Ministero dell’Economia e delle Finanze

L’industria calzaturiera lombarda cresce nell’export, ma il tessuto produttivo si assottiglia. Il settore calzaturiero italiano mostra segnali di progressiva stabilizzazione, pur restando inserito in un contesto macroeconomico globale ancora incerto. È quanto emerge dall’indagine congiunturale condotta dal Centro Studi di Confindustria Accessori Moda per Assocalzaturifici, che fotografa l’andamento del comparto nei primi nove mesi del 2025.

A livello nazionale, i ricavi restano in territorio negativo, con una flessione del -4,1% rispetto allo stesso periodo del 2024 nel campione delle imprese associate. Tuttavia, il dato del terzo trimestre segna un evidente rallentamento della caduta: il fatturato registra un -0,9% tendenziale, un risultato decisamente migliore rispetto alle contrazioni più marcate della prima metà dell’anno. Un segnale che lascia intravedere una possibile fase di assestamento dopo mesi di difficoltà.

In Lombardia, il quadro presenta luci e ombre.

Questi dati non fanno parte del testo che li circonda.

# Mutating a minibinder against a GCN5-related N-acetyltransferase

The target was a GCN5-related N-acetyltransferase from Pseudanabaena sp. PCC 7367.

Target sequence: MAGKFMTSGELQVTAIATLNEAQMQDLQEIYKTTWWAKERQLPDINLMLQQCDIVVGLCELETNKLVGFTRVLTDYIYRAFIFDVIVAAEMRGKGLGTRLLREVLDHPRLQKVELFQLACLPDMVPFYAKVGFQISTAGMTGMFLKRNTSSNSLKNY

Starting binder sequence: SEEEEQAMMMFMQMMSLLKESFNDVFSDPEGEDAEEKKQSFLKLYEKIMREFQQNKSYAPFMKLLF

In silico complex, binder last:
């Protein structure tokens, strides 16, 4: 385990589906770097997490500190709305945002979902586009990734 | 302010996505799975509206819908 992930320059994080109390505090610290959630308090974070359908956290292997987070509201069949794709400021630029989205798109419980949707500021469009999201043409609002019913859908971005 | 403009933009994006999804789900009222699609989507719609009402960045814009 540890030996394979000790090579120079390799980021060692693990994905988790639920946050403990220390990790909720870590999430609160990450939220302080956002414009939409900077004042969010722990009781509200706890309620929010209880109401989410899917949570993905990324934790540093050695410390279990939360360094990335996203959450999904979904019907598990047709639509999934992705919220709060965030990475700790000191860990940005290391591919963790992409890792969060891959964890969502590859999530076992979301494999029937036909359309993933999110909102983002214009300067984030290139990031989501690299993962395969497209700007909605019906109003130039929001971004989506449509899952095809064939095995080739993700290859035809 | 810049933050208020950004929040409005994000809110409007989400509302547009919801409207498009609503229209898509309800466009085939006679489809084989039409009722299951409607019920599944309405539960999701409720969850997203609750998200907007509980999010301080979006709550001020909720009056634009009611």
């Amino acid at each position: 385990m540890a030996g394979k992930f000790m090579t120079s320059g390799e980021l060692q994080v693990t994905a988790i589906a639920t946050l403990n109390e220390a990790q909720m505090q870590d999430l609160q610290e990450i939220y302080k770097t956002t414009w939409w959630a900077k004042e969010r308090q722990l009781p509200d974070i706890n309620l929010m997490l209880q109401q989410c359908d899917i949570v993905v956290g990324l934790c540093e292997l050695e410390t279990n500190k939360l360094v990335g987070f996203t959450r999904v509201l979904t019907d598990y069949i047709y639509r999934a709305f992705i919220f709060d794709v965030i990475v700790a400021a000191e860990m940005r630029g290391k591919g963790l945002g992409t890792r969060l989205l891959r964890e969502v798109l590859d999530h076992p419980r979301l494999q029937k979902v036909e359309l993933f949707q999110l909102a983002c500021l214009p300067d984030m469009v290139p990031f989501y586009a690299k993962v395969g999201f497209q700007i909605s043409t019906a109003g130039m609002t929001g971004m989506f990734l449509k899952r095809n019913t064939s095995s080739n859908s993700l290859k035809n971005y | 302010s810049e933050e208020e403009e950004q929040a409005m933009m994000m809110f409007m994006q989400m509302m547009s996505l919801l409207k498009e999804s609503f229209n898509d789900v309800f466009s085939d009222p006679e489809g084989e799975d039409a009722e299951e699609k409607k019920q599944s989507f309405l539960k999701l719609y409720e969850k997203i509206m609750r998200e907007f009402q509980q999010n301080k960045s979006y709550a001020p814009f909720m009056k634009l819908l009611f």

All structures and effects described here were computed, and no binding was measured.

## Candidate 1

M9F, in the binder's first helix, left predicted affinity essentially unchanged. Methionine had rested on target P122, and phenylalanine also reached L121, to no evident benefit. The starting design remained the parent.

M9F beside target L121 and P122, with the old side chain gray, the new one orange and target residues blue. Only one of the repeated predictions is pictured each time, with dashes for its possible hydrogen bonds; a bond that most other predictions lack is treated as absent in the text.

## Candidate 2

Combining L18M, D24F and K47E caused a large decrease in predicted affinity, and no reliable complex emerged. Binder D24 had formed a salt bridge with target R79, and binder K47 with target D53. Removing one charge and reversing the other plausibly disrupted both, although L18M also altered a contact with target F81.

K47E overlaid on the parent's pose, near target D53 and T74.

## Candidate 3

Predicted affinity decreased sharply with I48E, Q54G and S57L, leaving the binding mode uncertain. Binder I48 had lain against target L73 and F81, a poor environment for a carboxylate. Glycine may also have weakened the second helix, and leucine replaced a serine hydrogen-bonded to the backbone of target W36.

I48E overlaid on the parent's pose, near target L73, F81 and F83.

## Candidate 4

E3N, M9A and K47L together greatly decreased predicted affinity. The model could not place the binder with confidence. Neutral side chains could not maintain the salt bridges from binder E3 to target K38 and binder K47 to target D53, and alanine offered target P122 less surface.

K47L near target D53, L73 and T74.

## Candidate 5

Nei primi nove mesi del 2025 l’export in valore di calzature e componentistica cresce del +9,5% rispetto all’analogo periodo del 2024. Un risultato rilevante, che conferma il ruolo strategico della regione nelle dinamiche dell’export nazionale del settore. Le prime cinque destinazioni coprono complessivamente il 53% delle vendite all’estero: la Svizzera resta il primo mercato con un +5,6%, seguita dagli Stati Uniti, che però registrano una flessione dell’11,2%. Positivo l’andamento verso la Francia (+8,8%) e soprattutto verso la Germania, che segna un balzo del +92,9%, mentre la Cina evidenzia un calo significativo del -22,1%.

Accanto alla crescita dell’export, però, emergono segnali di fragilità strutturale. Il numero di imprese attive in Lombardia, tra calzaturifici e produttori di parti, diminuisce di 22 unità rispetto al consuntivo 2024. Parallelamente, si registra un saldo occupazionale negativo di 347 addetti. Dati che indicano come la ripresa delle vendite all’estero non si traduca ancora in un rafforzamento del tessuto produttivo e dell’occupazione.

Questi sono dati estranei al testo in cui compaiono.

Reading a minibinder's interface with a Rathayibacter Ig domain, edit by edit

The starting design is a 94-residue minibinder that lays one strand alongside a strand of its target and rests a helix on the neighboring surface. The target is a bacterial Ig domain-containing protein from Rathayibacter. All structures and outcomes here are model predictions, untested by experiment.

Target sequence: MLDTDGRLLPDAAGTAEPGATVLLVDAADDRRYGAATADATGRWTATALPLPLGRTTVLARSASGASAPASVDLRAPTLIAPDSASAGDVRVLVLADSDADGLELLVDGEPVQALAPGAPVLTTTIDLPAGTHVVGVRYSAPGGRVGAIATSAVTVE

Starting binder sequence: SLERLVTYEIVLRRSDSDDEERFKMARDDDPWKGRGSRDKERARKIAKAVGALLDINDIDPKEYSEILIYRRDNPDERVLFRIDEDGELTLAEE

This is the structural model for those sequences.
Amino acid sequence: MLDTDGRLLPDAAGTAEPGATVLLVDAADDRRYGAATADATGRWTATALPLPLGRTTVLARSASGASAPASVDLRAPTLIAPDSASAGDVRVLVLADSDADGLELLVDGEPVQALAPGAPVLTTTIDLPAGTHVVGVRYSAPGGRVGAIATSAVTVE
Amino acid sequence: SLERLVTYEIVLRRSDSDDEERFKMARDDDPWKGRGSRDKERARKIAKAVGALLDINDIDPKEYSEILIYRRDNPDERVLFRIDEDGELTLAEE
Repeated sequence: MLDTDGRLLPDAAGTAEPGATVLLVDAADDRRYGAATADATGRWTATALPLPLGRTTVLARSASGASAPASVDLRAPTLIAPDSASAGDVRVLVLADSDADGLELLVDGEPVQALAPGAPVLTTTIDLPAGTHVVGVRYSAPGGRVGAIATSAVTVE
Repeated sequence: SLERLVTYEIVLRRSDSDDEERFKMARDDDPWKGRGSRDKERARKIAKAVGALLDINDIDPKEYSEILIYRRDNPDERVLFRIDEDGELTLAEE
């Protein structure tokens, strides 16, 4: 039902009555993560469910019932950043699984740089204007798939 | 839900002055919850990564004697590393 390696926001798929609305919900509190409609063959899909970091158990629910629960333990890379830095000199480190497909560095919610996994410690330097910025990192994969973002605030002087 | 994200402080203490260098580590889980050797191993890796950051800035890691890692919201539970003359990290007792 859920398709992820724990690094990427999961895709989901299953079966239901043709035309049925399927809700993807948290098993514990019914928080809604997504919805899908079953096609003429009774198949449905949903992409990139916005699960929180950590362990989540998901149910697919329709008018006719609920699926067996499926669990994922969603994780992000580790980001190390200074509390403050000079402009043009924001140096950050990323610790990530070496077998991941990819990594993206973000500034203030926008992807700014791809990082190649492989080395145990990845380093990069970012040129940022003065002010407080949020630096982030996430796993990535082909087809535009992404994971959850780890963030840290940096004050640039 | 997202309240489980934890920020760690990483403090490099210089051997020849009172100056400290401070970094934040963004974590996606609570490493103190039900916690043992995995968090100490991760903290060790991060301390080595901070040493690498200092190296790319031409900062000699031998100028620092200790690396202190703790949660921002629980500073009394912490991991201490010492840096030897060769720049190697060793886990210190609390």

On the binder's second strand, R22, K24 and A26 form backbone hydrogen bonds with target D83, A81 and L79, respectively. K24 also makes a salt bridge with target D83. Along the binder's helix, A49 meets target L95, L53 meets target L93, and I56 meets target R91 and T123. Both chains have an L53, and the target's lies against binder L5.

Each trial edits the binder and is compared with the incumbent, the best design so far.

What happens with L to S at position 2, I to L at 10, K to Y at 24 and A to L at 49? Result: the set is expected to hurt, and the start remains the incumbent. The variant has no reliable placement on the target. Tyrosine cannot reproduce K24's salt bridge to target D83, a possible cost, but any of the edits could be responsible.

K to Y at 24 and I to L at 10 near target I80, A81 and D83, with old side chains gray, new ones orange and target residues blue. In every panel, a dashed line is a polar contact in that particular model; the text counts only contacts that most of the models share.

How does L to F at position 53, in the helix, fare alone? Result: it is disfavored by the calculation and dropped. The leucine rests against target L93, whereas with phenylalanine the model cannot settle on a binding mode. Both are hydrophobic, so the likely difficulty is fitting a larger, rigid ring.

Sul fronte degli ammortizzatori sociali, le ore di cassa integrazione guadagni autorizzate dall’INPS per le imprese lombarde della filiera pelle nei primi nove mesi del 2025 scendono del 46,4% rispetto al 2024. Sono state autorizzate 961mila ore, un numero in forte riduzione ma ancora nettamente superiore ai livelli pre-Covid del 2019, a conferma di una situazione non del tutto normalizzata.

“Il quadro generale resta complesso e non risparmia nemmeno le fasce più alte dell’offerta – sottolinea Giovanna Ceolini, presidente di Assocalzaturifici – ma i dati del terzo trimestre indicano una riduzione della caduta e una prima luce in fondo al tunnel recessivo”. Secondo Ceolini, nonostante l’assenza di miglioramenti sul piano geopolitico, la capacità delle imprese italiane di presidiare i mercati europei e intercettare la domanda nelle aree più dinamiche rappresenta la chiave per affrontare il 2026.

Le performance restano disomogenee, con diverse realtà ancora in sofferenza. Tuttavia, la flessione contenuta attesa per il fatturato settoriale nazionale a fine anno, stimato in 12,8 miliardi di euro con un -3,1% sul 2024, viene letta come una conferma della resilienza del Made in Italy. Un settore che, pur ridimensionandosi sul piano produttivo, continua a trovare nell’export e nella qualità la leva principale per reggere l’urto di una fase economica ancora complessa.